Task goal: Please repeat the whole listing exactly, but leave out any picture it holds.

Records to process:
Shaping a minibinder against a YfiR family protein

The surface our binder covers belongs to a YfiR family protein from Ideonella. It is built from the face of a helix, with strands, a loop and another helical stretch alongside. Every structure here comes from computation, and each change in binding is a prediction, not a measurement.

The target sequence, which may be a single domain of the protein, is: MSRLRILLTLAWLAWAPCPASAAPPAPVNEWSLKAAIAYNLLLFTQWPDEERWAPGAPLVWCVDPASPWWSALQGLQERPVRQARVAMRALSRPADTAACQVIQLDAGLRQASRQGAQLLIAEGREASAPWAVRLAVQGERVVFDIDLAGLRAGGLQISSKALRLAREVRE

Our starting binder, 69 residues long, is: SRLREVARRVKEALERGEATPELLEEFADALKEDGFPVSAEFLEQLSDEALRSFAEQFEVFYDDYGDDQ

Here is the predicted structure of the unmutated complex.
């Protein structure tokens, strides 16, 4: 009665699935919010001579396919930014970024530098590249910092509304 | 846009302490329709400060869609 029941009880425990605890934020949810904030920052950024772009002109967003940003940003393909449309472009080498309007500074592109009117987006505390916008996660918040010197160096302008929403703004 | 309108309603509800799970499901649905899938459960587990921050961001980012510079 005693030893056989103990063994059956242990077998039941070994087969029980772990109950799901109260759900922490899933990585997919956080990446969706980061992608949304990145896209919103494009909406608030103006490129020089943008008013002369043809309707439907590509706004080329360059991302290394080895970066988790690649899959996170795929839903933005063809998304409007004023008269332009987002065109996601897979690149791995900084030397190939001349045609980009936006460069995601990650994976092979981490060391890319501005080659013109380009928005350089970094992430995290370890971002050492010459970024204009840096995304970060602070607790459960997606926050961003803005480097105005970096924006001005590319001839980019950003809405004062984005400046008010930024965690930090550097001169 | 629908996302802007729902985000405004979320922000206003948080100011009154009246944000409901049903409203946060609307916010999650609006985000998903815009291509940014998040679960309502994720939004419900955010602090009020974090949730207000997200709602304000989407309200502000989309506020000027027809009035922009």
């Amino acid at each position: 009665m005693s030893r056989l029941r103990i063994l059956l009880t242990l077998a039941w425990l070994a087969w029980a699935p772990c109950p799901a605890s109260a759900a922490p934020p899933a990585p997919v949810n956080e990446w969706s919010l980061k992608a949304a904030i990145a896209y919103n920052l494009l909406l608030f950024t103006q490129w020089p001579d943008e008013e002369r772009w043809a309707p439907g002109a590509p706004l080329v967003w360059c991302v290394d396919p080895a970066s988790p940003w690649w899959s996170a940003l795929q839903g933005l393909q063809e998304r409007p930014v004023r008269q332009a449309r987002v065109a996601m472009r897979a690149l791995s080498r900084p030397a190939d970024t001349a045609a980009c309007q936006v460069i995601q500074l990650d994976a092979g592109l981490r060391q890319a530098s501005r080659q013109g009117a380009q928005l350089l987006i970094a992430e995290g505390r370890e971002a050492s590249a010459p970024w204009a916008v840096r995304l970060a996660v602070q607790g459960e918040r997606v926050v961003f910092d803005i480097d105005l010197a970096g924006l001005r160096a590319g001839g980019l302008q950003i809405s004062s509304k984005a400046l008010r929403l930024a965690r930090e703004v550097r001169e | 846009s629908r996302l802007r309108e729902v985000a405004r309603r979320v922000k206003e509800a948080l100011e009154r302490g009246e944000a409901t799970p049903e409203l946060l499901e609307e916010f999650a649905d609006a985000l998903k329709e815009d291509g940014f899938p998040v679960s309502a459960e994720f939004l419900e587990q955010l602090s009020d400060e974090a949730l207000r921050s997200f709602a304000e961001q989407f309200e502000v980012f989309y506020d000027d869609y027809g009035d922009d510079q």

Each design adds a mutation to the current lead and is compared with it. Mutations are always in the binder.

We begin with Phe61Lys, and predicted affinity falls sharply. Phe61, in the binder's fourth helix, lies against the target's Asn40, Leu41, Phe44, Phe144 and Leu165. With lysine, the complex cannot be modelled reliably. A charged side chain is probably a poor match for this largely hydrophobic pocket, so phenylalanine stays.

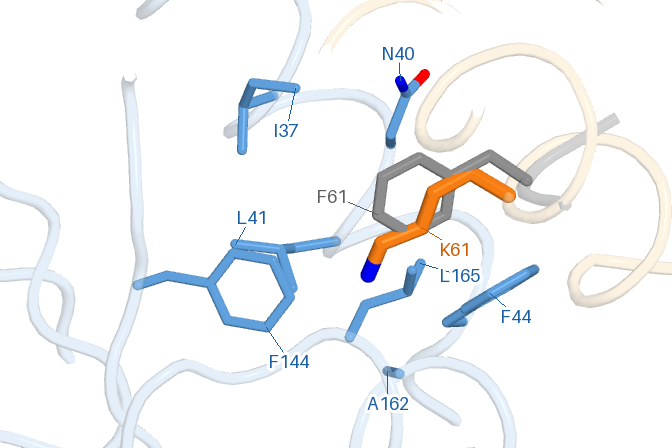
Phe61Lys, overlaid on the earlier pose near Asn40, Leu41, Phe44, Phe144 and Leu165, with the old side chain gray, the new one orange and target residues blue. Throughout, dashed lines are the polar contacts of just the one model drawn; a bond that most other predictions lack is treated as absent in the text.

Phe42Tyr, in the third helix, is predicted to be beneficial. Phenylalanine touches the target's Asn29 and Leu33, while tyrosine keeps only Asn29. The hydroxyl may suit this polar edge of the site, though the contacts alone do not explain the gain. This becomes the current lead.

Written response:
Shaping a minibinder against a YfiR family protein

The surface our binder covers belongs to a YfiR family protein from Ideonella. It is built from the face of a helix, with strands, a loop and another helical stretch alongside. Every structure here comes from computation, and each change in binding is a prediction, not a measurement.

The target sequence, which may be a single domain of the protein, is: MSRLRILLTLAWLAWAPCPASAAPPAPVNEWSLKAAIAYNLLLFTQWPDEERWAPGAPLVWCVDPASPWWSALQGLQERPVRQARVAMRALSRPADTAACQVIQLDAGLRQASRQGAQLLIAEGREASAPWAVRLAVQGERVVFDIDLAGLRAGGLQISSKALRLAREVRE

Our starting binder, 69 residues long, is: SRLREVARRVKEALERGEATPELLEEFADALKEDGFPVSAEFLEQLSDEALRSFAEQFEVFYDDYGDDQ

Here is the predicted structure of the unmutated complex.
């Protein structure tokens, strides 16, 4: 009665699935919010001579396919930014970024530098590249910092509304 | 846009302490329709400060869609 029941009880425990605890934020949810904030920052950024772009002109967003940003940003393909449309472009080498309007500074592109009117987006505390916008996660918040010197160096302008929403703004 | 309108309603509800799970499901649905899938459960587990921050961001980012510079 005693030893056989103990063994059956242990077998039941070994087969029980772990109950799901109260759900922490899933990585997919956080990446969706980061992608949304990145896209919103494009909406608030103006490129020089943008008013002369043809309707439907590509706004080329360059991302290394080895970066988790690649899959996170795929839903933005063809998304409007004023008269332009987002065109996601897979690149791995900084030397190939001349045609980009936006460069995601990650994976092979981490060391890319501005080659013109380009928005350089970094992430995290370890971002050492010459970024204009840096995304970060602070607790459960997606926050961003803005480097105005970096924006001005590319001839980019950003809405004062984005400046008010930024965690930090550097001169 | 629908996302802007729902985000405004979320922000206003948080100011009154009246944000409901049903409203946060609307916010999650609006985000998903815009291509940014998040679960309502994720939004419900955010602090009020974090949730207000997200709602304000989407309200502000989309506020000027027809009035922009």
């Amino acid at each position: 009665m005693s030893r056989l029941r103990i063994l059956l009880t242990l077998a039941w425990l070994a087969w029980a699935p772990c109950p799901a605890s109260a759900a922490p934020p899933a990585p997919v949810n956080e990446w969706s919010l980061k992608a949304a904030i990145a896209y919103n920052l494009l909406l608030f950024t103006q490129w020089p001579d943008e008013e002369r772009w043809a309707p439907g002109a590509p706004l080329v967003w360059c991302v290394d396919p080895a970066s988790p940003w690649w899959s996170a940003l795929q839903g933005l393909q063809e998304r409007p930014v004023r008269q332009a449309r987002v065109a996601m472009r897979a690149l791995s080498r900084p030397a190939d970024t001349a045609a980009c309007q936006v460069i995601q500074l990650d994976a092979g592109l981490r060391q890319a530098s501005r080659q013109g009117a380009q928005l350089l987006i970094a992430e995290g505390r370890e971002a050492s590249a010459p970024w204009a916008v840096r995304l970060a996660v602070q607790g459960e918040r997606v926050v961003f910092d803005i480097d105005l010197a970096g924006l001005r160096a590319g001839g980019l302008q950003i809405s004062s509304k984005a400046l008010r929403l930024a965690r930090e703004v550097r001169e | 846009s629908r996302l802007r309108e729902v985000a405004r309603r979320v922000k206003e509800a948080l100011e009154r302490g009246e944000a409901t799970p049903e409203l946060l499901e609307e916010f999650a649905d609006a985000l998903k329709e815009d291509g940014f899938p998040v679960s309502a459960e994720f939004l419900e587990q955010l602090s009020d400060e974090a949730l207000r921050s997200f709602a304000e961001q989407f309200e502000v980012f989309y506020d000027d869609y027809g009035d922009d510079q």

Each design adds a mutation to the current lead and is compared with it. Mutations are always in the binder.

We begin with Phe61Lys, and predicted affinity falls sharply. Phe61, in the binder's fourth helix, lies against the target's Asn40, Leu41, Phe44, Phe144 and Leu165. With lysine, the complex cannot be modelled reliably. A charged side chain is probably a poor match for this largely hydrophobic pocket, so phenylalanine stays.

Phe61Lys, overlaid on the earlier pose near Asn40, Leu41, Phe44, Phe144 and Leu165, with the old side chain gray, the new one orange and target residues blue. Throughout, dashed lines are the polar contacts of just the one model drawn; a bond that most other predictions lack is treated as absent in the text.

Phe42Tyr, in the third helix, is predicted to be beneficial. Phenylalanine touches the target's Asn29 and Leu33, while tyrosine keeps only Asn29. The hydroxyl may suit this polar edge of the site, though the contacts alone do not explain the gain. This becomes the current lead.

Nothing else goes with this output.